Kuasa hukum Gusti, Thedora, menyampaikan pihaknya terus menunggu iktikad baik dari Vicky Prasetyo sebelum langkah hukum bergulir lebih jauh. Menurutnya, penyelesaian secara kekeluargaan atau mediasi menjadi opsi terbaik yang diharapkan.
"Kita menunggu iktikad baik maksudnya dia bertanggung jawab mengakui ini yang dilakukan," kata Theodora saat ditemui di kantor LPSK, Jakarta Timur, kemarin.
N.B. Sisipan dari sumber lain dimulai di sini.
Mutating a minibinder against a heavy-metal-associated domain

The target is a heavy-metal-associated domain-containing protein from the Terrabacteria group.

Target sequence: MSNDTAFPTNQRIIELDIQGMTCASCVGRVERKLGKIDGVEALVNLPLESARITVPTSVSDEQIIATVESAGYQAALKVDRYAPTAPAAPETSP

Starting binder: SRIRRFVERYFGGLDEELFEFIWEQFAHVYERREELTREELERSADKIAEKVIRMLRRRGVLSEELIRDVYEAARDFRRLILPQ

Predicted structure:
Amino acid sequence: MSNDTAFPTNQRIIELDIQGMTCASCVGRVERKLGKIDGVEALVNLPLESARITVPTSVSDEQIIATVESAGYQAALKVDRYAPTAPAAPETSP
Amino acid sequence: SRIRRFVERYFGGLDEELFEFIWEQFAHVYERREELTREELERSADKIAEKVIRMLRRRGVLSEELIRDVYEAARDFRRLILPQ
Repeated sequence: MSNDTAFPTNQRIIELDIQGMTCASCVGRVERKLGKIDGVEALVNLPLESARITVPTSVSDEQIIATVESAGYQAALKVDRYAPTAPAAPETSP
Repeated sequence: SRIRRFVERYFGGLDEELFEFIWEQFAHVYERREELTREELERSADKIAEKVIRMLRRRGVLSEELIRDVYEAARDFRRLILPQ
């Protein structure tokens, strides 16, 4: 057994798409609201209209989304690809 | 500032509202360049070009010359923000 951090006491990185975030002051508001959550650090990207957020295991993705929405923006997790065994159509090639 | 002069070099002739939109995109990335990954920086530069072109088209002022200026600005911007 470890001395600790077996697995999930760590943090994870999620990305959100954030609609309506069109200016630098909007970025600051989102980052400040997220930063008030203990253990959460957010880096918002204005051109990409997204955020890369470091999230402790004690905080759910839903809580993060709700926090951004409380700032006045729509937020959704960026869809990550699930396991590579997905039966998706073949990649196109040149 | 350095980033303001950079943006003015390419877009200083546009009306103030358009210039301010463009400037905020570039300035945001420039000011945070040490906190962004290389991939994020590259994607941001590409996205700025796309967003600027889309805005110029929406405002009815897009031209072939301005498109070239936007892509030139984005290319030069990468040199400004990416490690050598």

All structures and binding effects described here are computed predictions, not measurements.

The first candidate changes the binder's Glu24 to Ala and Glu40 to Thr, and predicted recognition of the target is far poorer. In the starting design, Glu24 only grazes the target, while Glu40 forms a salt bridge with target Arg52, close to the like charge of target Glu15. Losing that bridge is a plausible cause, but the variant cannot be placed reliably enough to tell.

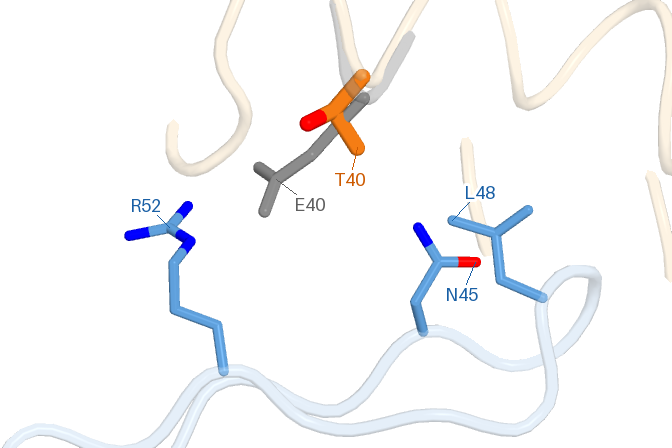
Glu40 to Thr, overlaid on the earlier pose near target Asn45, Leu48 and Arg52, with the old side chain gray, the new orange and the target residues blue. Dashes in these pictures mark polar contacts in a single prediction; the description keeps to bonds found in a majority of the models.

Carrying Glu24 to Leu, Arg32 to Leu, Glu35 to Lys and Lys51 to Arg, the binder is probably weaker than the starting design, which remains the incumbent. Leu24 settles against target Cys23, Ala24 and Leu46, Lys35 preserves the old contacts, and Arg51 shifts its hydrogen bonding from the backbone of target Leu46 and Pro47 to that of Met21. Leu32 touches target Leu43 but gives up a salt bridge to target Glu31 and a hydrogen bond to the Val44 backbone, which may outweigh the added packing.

SCROLL TO CONTINUE WITH CONTENT
Gusti menambahkan hingga saat ini belum ada komunikasi langsung dari pihak terlapor. Meskipun begitu, pihaknya tetap menyambut baik jika Vicky Prasetyo berinisiatif menghubungi mereka demi menyelesaikan persoalan ini secara tuntas.
"Saya berharap telepon dari dia kalau misalnya dia mau mediasi seperti apa yang disampaikan oleh PH beliau, monggo. PH kami ada kok kontaknya," tutur Gusti.
Sebagai korban, Gusti menegaskan sikapnya sangat terbuka untuk mendiskusikan skema pengembalian dana tersebut. Dirinya tidak menutup ruang komunikasi asalkan ada kejujuran serta komitmen nyata dari terlapor untuk melunasi kewajibannya.
"Diskusi saja sih, kalau aku lebih terbuka, ya sudah. Kamu punyanya apa? Kamu punyanya berapa? Maunya seperti apa? Monggo diskusi saja dulu, enaknya seperti apa," ujar Gusti.
Baginya, proses pidana yang sedang berjalan di Polda Metro Jaya itu merupakan konsekuensi hukum atas perbuatan yang diduga dilakukan oleh Vicky Prasetyo. Namun, fokus utamanya saat ini tetap pada pemulihan kerugian serta pengembalian hak uang miliknya.
"Kamu juga sudah memakai uang saya, ya sudah, itu sewajarnya dikembalikan. Bertanggung jawab, boleh berusaha pidana, perdata, apa pun itu diusahakan karena itu hak saya," tegas Gusti.
Gusti melaporkan Vicky Prasetyo ke Polda Metro Jaya terkait dugaan penipuan. Gusti mengungkapkan modus awal yang menjeratnya bermula dari tawaran proyek fasilitas olahraga mini soccer.
Vicky Prasetyo menawarkan kerja sama bisnis dengan iming-iming imbalan hasil keuntungan hingga ratusan juta rupiah. Vicky Prasetyo disebut kembali memanfaatkan kepercayaan Gusti untuk menyuntikkan modal pada perhelatan suatu acara. Korban menyebut Vicky meyakinkannya soal acara tersebut didukung penuh oleh anggaran pemerintah daerah sehingga tidak memiliki risiko kerugian finansial.
Gusti mencatat total kerugian pribadinya akibat bujuk rayu dan proyek yang diiming-imingi Vicky Prasetyo mencapai angka Rp 2,3 miliar.